半分はわたしに、半分はあなたに『ハニーランド 永遠の谷』

北マケドニアの小さな養鶏家の女性の暮らしを追ったドキュメンタリー

(c)2019, Trice Films & Apollo Media
(c)2019, Trice Films & Apollo Media
北マケドニアの小さな養鶏家の女性の暮らしを追ったドキュメンタリー。

ハイ来ました。
私、今のところ、今年の洋画ドキュメンタリーベスト1位です。
あんまり映画観てないんじゃねぇ?と思う方もいらっしゃると思います。はい、たしかにそんなに観ていないかもしれません。
が!!、この映画には終始、生命力、なにか生きようとする前のめりな想いが伝わってくるのです。

こんなお話。
北マケドニアの首都スコピエから20キロ離れた、電気も水もない故郷の谷で暮らす養蜂家の高齢の女性と寝たきりの盲目の老母。自給自足で生活している彼女たち。谷を離れて暮らす機会もあったというが、タイミングも悪く今に至る。平和そのものといったその暮らしの中に響く、エンジン音。けたたましい音に連れられてやってきたのは7人の子供を持つ家族だった…。
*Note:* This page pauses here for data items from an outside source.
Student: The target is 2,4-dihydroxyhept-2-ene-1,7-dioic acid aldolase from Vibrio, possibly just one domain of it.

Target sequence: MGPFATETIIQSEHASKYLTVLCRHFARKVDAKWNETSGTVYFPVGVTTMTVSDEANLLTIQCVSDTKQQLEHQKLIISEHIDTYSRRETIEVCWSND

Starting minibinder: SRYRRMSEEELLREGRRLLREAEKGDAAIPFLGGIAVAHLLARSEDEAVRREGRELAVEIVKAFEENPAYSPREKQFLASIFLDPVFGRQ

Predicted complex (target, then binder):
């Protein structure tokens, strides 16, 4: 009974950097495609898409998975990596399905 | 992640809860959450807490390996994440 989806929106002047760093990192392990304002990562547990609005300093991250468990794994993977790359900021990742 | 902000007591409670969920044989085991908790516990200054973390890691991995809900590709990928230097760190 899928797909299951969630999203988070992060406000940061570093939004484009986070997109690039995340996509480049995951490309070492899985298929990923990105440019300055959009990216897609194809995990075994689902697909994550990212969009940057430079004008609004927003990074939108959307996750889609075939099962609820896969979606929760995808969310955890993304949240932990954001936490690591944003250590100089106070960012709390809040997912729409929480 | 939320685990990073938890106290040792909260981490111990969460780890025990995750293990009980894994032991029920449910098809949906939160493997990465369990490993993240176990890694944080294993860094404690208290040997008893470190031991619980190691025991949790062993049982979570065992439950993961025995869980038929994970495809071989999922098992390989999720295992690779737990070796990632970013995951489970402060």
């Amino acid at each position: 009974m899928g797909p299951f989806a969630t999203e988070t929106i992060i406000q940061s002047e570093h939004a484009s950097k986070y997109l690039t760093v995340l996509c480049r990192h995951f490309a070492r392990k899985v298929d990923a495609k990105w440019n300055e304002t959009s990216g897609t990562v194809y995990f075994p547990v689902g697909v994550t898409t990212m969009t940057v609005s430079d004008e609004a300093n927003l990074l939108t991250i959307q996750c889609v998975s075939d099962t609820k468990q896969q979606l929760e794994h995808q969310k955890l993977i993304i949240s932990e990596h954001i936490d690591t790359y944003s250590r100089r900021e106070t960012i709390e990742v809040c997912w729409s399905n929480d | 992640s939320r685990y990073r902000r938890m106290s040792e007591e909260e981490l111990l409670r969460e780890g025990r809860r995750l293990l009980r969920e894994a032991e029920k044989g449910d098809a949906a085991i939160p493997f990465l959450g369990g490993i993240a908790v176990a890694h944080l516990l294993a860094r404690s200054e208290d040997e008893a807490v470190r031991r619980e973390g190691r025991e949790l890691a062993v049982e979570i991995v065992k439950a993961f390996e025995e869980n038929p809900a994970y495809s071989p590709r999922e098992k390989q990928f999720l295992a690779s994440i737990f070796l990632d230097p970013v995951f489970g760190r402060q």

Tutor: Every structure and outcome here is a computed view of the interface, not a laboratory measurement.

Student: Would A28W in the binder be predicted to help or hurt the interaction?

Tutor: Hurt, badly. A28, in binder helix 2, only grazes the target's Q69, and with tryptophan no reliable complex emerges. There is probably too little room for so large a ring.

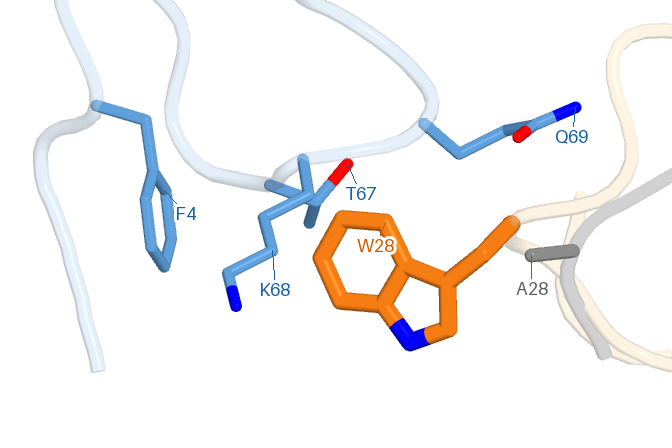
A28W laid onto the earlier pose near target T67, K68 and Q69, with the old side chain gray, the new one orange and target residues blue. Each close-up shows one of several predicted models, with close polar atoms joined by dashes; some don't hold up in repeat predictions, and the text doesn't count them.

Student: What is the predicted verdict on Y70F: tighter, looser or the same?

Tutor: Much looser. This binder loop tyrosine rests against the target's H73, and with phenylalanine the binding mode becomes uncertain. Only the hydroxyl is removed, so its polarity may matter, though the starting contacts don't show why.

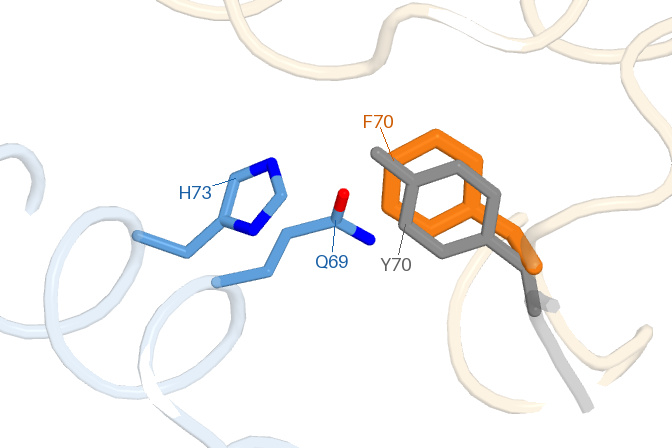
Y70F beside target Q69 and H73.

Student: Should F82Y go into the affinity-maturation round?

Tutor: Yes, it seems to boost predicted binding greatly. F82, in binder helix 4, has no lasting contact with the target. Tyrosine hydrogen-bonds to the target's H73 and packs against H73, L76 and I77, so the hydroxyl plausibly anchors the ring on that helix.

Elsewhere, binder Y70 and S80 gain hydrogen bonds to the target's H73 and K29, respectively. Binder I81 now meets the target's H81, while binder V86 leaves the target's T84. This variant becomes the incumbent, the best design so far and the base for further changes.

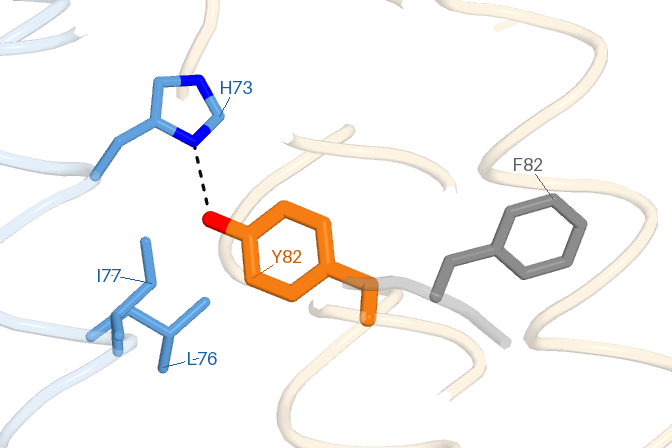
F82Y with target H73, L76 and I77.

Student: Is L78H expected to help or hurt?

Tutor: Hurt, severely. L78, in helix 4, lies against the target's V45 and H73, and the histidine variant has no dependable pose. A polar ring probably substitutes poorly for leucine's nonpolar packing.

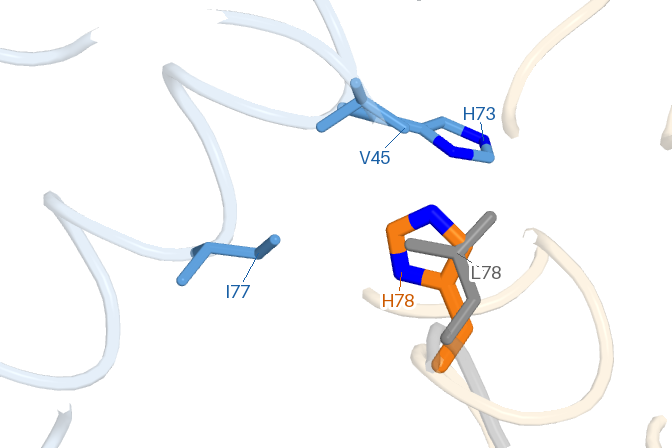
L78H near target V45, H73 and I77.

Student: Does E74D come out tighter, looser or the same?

3年と400時間かけて製作された本作。そして絶妙な86分という時間。これを観ただけで、知らない世界を知れる映画の醍醐味を味わえる。この映画に悪い奴は出てこない。誰もが生きるために自分の仕事を全うしようとする。女性は老母とともに生きるために、養蜂を淡々と続ける。煙で燻し、蜂は自由に飛び回る。そして蜜を採取する。注意点に取りすぎないこと。次にお世話になるために、欲を出さない。家に帰っても話すのは過去の美談や結婚話。これからの展望は特にない。新しいこともない。谷での生活に今のところ、不自由はないように見える。でも何かモヤモヤする。

女性は町に出て、蜂蜜を売りながら生計を立てている。たまに装飾品、アクセサリーなどのお洒落を楽しむ。谷、町での彼女の人間らしさが表現されている。

そして移住してきた家族。女性にとって、それは新しい刺激。でもそれは初めだけ。彼女の生活を脅かす存在。育ててきた土壌を荒らし、好き放題にはちみつを採っていく。方法が確立されていないからかなり乱暴なシーンも見受けられる。彼女の抵抗むなしく、それは継続されて、一方で突然何事もなかったように退散していく。「採った蜜は半分は自分に。残りは蜂に返す」この循環を見事にぶち壊していく様は本当にドキュメンタリーなのかと疑いたくなる。人間はあまりに脆い。自立しているようにみえて、ある一点を責めると崩れ落ちていく。そんな中でも彼女は負けない。殺風景な自然の中で、搾取されようが立ち直る。険しい谷を登っていく。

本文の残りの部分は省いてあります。